- **WHAT IS REQUIRED**
The reply should hold only the lines from the one with "## Round 3: E18D and L82M" to the one with "E3L with the target's N2, L3, R4 and R9.", both ends kept, exactly as they appear below, without any pictures.

[Dataset records]
═══
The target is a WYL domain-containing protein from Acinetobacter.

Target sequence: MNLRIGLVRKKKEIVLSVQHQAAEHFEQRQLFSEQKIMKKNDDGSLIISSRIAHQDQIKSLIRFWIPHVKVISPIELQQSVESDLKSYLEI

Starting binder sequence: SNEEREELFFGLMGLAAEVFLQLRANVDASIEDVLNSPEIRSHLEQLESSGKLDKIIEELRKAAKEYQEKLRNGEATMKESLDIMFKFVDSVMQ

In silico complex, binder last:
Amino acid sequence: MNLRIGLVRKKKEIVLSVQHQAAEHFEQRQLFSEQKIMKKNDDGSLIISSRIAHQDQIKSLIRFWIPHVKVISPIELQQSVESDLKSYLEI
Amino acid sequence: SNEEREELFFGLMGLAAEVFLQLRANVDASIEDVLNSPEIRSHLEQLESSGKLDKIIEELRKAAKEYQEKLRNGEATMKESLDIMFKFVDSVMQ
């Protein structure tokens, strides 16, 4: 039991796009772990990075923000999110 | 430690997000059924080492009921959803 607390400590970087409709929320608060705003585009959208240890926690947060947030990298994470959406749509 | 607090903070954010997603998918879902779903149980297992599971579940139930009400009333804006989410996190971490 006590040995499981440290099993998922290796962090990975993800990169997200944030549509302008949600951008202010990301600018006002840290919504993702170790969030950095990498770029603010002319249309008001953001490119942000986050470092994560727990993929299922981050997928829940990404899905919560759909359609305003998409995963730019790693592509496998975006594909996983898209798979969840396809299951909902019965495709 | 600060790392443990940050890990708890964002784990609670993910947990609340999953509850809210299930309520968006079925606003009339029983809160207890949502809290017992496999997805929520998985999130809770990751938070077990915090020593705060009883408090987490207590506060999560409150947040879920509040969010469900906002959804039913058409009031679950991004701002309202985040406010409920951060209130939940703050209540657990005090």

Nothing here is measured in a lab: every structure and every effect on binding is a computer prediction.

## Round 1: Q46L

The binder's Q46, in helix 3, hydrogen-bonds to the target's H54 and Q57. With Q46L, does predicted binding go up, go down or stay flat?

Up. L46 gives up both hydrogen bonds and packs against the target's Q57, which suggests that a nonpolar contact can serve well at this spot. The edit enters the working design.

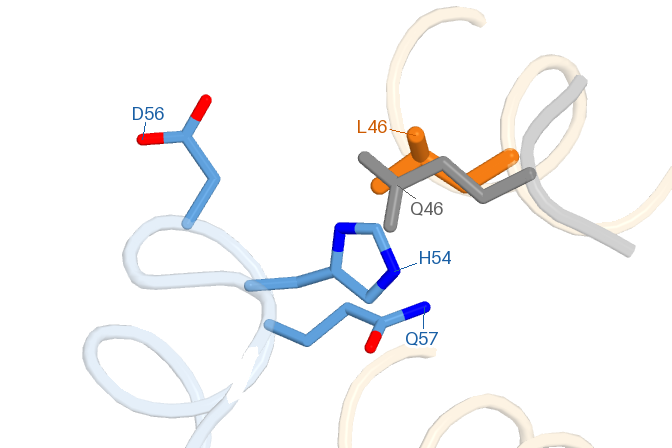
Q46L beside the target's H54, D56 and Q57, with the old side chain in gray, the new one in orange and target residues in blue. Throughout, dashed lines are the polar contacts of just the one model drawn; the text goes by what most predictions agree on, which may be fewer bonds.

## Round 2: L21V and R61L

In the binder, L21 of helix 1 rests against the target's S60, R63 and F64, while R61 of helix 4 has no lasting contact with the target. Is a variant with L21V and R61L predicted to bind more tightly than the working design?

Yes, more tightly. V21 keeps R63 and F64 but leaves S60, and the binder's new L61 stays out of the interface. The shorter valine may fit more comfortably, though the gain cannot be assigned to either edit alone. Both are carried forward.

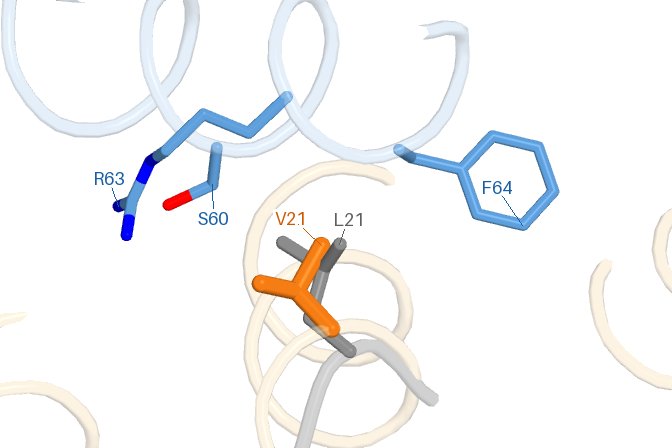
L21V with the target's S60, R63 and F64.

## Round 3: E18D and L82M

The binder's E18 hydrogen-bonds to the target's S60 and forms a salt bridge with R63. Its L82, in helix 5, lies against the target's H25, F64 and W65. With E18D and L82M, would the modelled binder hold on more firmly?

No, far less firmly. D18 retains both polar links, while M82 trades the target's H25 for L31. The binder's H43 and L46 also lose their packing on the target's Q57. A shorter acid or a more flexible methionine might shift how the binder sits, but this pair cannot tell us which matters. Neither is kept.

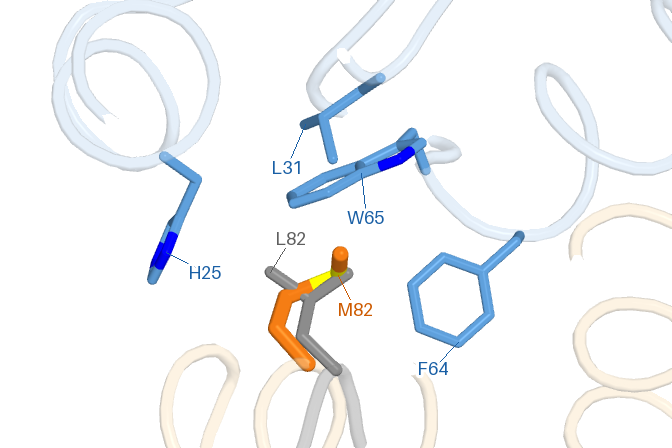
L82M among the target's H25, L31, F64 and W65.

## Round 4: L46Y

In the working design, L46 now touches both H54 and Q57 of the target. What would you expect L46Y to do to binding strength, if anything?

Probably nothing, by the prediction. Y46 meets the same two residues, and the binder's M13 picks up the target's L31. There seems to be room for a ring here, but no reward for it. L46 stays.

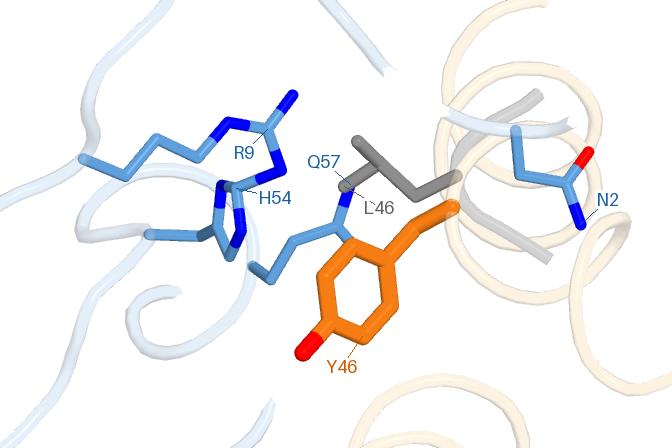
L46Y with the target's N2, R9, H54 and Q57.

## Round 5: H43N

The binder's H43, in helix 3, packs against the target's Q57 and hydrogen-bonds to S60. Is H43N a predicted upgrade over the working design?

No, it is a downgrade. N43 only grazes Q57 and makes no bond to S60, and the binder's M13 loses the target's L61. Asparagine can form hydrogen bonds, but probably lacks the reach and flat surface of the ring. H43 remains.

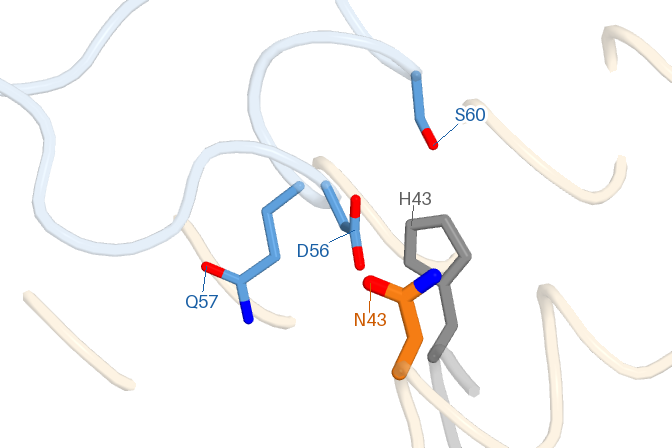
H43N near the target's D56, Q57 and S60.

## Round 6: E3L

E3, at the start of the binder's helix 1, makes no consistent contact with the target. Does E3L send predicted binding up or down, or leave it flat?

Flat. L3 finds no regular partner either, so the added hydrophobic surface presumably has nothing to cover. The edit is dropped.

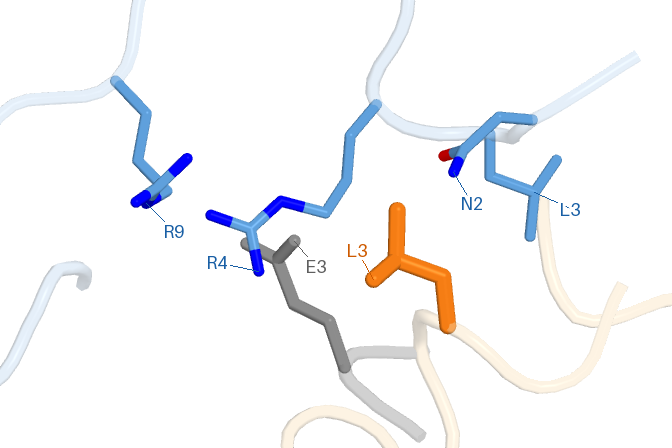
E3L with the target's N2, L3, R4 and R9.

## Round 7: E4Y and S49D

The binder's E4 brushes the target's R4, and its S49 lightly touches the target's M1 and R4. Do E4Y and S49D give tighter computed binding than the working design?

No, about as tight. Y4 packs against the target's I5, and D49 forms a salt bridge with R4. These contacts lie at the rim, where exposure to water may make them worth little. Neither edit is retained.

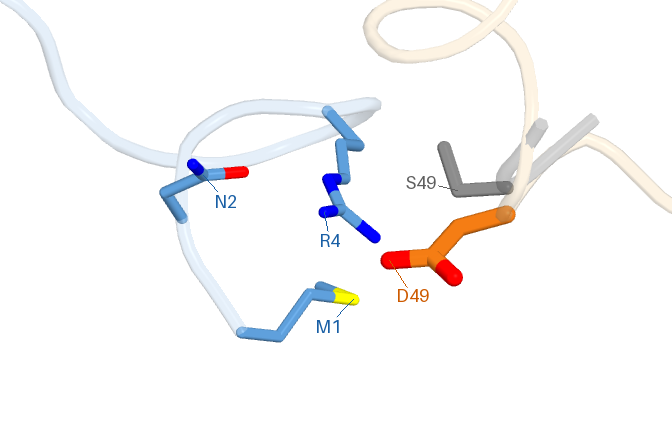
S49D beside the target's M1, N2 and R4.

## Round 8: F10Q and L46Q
═══
- **RESULT FOR THIS TASK**
## Round 3: E18D and L82M

The binder's E18 hydrogen-bonds to the target's S60 and forms a salt bridge with R63. Its L82, in helix 5, lies against the target's H25, F64 and W65. With E18D and L82M, would the modelled binder hold on more firmly?

No, far less firmly. D18 retains both polar links, while M82 trades the target's H25 for L31. The binder's H43 and L46 also lose their packing on the target's Q57. A shorter acid or a more flexible methionine might shift how the binder sits, but this pair cannot tell us which matters. Neither is kept.

L82M among the target's H25, L31, F64 and W65.

## Round 4: L46Y

In the working design, L46 now touches both H54 and Q57 of the target. What would you expect L46Y to do to binding strength, if anything?

Probably nothing, by the prediction. Y46 meets the same two residues, and the binder's M13 picks up the target's L31. There seems to be room for a ring here, but no reward for it. L46 stays.

L46Y with the target's N2, R9, H54 and Q57.

## Round 5: H43N

The binder's H43, in helix 3, packs against the target's Q57 and hydrogen-bonds to S60. Is H43N a predicted upgrade over the working design?

No, it is a downgrade. N43 only grazes Q57 and makes no bond to S60, and the binder's M13 loses the target's L61. Asparagine can form hydrogen bonds, but probably lacks the reach and flat surface of the ring. H43 remains.

H43N near the target's D56, Q57 and S60.

## Round 6: E3L

E3, at the start of the binder's helix 1, makes no consistent contact with the target. Does E3L send predicted binding up or down, or leave it flat?

Flat. L3 finds no regular partner either, so the added hydrophobic surface presumably has nothing to cover. The edit is dropped.

E3L with the target's N2, L3, R4 and R9.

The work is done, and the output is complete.